[BNM] This one could get interesting [OT]

Sam Watts bnmlist@brightonnewmedia.org
Wed Mar 19 17:15:26 2003


Times, Networks Shun U.N. Spying Story

March 11, 2003

With media attention focused intensely on the U.N. Security Council debate
over Iraq, the London-based Observer newspaper broke a major story on
March 2: The United States is apparently engaged in a spying campaign
against the diplomatic delegations from several Security Council nations.
Despite the timeliness and relevance of the Observer's scoop, some major
news outlets in the United States have taken a pass on the story.

The Observer reported (3/2/03) that the surveillance plan "involves
interception of the home and office telephones and the emails of U.N.
delegates in New York." The paper's report is based on a National
Security Agency memo that directs the agency to increase its surveillance
of Security Council nations in order to monitor their deliberations over
Iraq; a "friendly" intelligence service-- evidently Great Britain-- was
asked to participate in this operation. The principal targets the
surveillance plan is aimed "against" are Angola, Cameroon, Chile,
Bulgaria, Guinea and Pakistan-- nations the Observer dubs the "middle
six," whose votes are considered crucial to an upcoming Security Council
resolution that would authorize the use of military force.

In the wake of the Observer article, reports in the Washington Post and
the Los Angeles Times seemed to downplay the importance of the matter. The
L.A. Times headlined its March 4 piece "Purported Spy Memo May Add to U.S.
Troubles at U.N.," while the subhead read: "'Top secret' document
discusses bugging of council members. Forgery or no, some say it's nothing
to get worked up about." The lead sentence referred to a "long-standing
U.S. practice of spying at the United Nations." The Washington Post's
March 4 story, headlined "Spying Report No Shock to U.N.," was similarly
unimpressed with the Observer's findings.

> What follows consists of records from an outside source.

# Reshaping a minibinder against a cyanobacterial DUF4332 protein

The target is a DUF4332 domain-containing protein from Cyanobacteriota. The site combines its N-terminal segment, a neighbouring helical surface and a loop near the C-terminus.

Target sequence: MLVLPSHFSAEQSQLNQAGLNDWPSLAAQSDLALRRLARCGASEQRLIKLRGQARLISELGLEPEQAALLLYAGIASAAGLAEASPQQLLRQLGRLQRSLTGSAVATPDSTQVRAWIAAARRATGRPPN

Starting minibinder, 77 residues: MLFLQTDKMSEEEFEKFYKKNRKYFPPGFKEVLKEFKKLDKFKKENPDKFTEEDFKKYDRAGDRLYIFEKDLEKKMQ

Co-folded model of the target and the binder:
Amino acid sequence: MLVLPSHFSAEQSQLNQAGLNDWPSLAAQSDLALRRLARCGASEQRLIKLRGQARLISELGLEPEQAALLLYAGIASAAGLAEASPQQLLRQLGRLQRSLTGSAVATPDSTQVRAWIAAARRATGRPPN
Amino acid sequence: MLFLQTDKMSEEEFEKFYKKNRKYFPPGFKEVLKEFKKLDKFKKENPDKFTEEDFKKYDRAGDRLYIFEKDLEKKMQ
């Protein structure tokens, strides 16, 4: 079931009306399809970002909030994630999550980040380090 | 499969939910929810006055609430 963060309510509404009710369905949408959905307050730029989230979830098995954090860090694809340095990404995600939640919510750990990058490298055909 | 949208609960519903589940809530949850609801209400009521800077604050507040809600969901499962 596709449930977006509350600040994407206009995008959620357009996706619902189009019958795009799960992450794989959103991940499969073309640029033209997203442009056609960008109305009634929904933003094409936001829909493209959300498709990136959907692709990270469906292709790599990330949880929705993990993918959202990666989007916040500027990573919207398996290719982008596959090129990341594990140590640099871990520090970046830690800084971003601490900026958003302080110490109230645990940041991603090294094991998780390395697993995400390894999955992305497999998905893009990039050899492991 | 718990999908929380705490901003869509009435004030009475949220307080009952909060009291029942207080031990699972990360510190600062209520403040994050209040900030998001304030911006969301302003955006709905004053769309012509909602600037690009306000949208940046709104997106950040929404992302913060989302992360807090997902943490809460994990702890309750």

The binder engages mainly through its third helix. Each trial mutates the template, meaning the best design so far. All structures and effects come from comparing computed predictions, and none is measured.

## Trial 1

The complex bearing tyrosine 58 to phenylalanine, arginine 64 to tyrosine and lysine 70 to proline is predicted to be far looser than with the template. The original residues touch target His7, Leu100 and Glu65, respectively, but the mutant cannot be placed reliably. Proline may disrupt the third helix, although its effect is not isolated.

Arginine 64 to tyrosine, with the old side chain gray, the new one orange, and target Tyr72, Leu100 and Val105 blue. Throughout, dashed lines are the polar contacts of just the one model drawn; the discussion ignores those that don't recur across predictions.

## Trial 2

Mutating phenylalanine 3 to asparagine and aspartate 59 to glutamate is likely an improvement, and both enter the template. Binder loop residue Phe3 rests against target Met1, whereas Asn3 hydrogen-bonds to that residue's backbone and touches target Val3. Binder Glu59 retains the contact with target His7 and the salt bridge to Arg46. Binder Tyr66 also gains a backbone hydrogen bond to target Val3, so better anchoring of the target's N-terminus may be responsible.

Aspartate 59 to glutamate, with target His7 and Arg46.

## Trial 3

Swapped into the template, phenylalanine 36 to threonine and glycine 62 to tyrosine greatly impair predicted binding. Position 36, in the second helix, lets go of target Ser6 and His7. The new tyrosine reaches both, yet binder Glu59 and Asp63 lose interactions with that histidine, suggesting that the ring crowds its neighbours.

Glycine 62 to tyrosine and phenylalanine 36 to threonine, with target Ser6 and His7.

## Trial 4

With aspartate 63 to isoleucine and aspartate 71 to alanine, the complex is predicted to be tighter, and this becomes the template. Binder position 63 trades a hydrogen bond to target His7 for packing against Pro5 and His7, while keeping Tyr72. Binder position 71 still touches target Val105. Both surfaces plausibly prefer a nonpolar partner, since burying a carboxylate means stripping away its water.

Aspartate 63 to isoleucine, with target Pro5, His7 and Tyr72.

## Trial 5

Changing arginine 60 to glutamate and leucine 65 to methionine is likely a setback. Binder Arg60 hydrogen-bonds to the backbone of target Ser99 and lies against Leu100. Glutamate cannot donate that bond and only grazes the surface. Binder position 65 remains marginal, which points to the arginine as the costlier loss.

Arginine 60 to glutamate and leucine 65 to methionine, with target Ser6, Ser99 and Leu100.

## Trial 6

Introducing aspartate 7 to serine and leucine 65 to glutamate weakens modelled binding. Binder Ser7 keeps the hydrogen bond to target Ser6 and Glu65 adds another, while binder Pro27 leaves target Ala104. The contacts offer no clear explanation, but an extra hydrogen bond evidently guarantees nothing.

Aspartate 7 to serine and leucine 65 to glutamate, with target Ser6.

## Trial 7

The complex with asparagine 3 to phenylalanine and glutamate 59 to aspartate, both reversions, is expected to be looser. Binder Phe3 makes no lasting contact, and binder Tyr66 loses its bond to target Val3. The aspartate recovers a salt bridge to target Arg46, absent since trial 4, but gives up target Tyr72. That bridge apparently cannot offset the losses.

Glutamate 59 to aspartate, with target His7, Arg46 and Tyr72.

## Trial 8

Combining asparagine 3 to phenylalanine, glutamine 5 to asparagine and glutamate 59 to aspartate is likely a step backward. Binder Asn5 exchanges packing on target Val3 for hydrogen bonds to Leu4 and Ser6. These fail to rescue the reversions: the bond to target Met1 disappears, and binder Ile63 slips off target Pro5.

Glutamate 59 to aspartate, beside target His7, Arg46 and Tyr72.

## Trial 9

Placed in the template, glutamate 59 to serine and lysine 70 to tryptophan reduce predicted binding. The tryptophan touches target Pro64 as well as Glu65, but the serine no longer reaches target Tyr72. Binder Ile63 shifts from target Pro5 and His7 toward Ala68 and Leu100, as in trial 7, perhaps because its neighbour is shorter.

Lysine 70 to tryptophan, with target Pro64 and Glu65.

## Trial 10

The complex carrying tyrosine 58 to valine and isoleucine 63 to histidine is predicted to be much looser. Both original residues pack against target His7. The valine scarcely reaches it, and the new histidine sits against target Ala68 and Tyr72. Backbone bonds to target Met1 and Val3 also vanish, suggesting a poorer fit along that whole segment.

The New York Times has yet to even mention the story, now a full week
after it first broke. The Times did, however, find a spying story it
deemed worth of coverage (3/10/03): the fact that the White House "has
asked more than 60 countries to find and expel several hundred Iraqi
diplomats that the C.I.A. and others have identified as suspected
intelligence agents." The Times put the article on its front page,
although it noted that "it is unclear what proof, if any, the United
States [government] is providing to back up its claims that the diplomats
are in fact Iraqi intelligence agents."